• [Given data]:
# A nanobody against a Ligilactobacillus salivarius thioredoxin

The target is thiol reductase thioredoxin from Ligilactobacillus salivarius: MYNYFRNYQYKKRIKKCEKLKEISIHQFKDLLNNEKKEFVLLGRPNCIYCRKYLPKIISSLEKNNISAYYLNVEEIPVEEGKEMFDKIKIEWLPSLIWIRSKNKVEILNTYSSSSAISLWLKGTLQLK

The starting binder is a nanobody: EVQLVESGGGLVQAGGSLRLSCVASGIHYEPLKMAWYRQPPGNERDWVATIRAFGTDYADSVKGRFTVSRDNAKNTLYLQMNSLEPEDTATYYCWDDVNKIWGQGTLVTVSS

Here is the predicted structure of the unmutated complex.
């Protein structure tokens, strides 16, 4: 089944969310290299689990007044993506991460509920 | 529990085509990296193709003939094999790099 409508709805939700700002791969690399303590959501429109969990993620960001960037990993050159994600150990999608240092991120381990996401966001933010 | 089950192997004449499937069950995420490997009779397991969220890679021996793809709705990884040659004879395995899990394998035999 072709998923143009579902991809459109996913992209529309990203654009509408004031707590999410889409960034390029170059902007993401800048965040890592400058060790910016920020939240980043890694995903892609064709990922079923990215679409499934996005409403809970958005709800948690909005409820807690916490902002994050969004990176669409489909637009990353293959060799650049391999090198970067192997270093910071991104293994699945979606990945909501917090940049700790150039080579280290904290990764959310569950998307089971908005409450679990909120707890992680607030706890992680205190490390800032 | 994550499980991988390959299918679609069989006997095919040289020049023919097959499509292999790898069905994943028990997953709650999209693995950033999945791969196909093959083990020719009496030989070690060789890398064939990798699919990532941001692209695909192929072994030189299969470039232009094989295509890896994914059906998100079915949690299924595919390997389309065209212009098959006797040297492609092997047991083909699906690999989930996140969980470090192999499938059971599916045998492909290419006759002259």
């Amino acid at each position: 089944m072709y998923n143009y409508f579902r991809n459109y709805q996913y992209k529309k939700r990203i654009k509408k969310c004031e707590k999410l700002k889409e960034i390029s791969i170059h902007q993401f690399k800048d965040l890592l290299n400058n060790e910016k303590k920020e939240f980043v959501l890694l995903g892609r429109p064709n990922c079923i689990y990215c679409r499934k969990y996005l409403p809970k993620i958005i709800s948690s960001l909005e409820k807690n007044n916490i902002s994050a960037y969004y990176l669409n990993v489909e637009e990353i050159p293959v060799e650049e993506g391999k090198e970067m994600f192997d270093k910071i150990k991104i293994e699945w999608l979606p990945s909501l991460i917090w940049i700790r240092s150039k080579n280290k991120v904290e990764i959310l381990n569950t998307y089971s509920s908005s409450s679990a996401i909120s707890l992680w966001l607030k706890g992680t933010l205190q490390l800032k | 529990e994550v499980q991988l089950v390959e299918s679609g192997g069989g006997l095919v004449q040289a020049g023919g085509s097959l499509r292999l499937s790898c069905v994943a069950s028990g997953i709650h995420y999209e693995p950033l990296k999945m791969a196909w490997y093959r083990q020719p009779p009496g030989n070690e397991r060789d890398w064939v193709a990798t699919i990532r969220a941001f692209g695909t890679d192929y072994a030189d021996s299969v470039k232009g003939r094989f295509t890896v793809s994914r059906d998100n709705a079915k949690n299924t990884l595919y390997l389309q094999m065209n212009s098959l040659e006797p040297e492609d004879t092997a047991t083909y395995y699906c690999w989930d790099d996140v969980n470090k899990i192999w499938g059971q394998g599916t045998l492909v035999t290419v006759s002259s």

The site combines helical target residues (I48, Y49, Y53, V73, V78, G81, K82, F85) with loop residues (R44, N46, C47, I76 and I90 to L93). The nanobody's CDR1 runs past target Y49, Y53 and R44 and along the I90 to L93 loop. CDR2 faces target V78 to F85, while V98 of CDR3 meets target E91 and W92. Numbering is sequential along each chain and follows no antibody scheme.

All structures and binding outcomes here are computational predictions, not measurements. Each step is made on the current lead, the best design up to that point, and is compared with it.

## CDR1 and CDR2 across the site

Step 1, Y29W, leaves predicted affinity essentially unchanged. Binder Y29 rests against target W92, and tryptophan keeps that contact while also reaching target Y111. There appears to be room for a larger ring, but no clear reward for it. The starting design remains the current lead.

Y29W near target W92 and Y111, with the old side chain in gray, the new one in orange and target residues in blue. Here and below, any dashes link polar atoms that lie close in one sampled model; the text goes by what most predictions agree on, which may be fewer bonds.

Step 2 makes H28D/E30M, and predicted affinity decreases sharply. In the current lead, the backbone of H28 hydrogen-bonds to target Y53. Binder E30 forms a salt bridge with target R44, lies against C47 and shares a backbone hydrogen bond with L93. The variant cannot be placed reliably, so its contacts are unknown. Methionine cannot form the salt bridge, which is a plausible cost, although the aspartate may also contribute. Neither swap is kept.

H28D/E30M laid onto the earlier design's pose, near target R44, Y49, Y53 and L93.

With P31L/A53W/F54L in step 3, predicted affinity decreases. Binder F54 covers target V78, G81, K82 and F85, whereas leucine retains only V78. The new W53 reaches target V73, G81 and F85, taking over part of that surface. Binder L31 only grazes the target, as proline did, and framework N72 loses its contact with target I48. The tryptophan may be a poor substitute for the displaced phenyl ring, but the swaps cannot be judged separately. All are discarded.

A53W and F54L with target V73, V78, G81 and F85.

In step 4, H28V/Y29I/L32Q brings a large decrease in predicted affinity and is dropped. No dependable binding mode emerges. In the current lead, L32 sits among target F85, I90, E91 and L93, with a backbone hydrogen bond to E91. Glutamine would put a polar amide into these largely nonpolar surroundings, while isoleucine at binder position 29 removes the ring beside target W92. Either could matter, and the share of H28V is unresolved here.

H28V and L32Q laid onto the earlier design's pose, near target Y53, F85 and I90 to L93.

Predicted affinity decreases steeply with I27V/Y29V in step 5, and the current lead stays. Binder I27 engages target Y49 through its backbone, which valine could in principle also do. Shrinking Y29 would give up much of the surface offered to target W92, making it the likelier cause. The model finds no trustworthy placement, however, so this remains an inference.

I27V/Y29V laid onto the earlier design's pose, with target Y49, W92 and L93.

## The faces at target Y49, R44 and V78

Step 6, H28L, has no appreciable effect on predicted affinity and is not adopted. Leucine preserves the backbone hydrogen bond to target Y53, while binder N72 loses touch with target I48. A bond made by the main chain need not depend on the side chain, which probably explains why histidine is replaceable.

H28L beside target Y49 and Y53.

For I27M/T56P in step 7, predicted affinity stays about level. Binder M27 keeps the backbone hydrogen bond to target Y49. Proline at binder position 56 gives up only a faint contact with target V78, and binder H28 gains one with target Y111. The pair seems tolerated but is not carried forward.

• [Task to carry out]:
Across the whole listing above, find every line with the string "only" and copy it.

• [Your solution]:
With P31L/A53W/F54L in step 3, predicted affinity decreases. Binder F54 covers target V78, G81, K82 and F85, whereas leucine retains only V78. The new W53 reaches target V73, G81 and F85, taking over part of that surface. Binder L31 only grazes the target, as proline did, and framework N72 loses its contact with target I48. The tryptophan may be a poor substitute for the displaced phenyl ring, but the swaps cannot be judged separately. All are discarded.
For I27M/T56P in step 7, predicted affinity stays about level. Binder M27 keeps the backbone hydrogen bond to target Y49. Proline at binder position 56 gives up only a faint contact with target V78, and binder H28 gains one with target Y111. The pair seems tolerated but is not carried forward.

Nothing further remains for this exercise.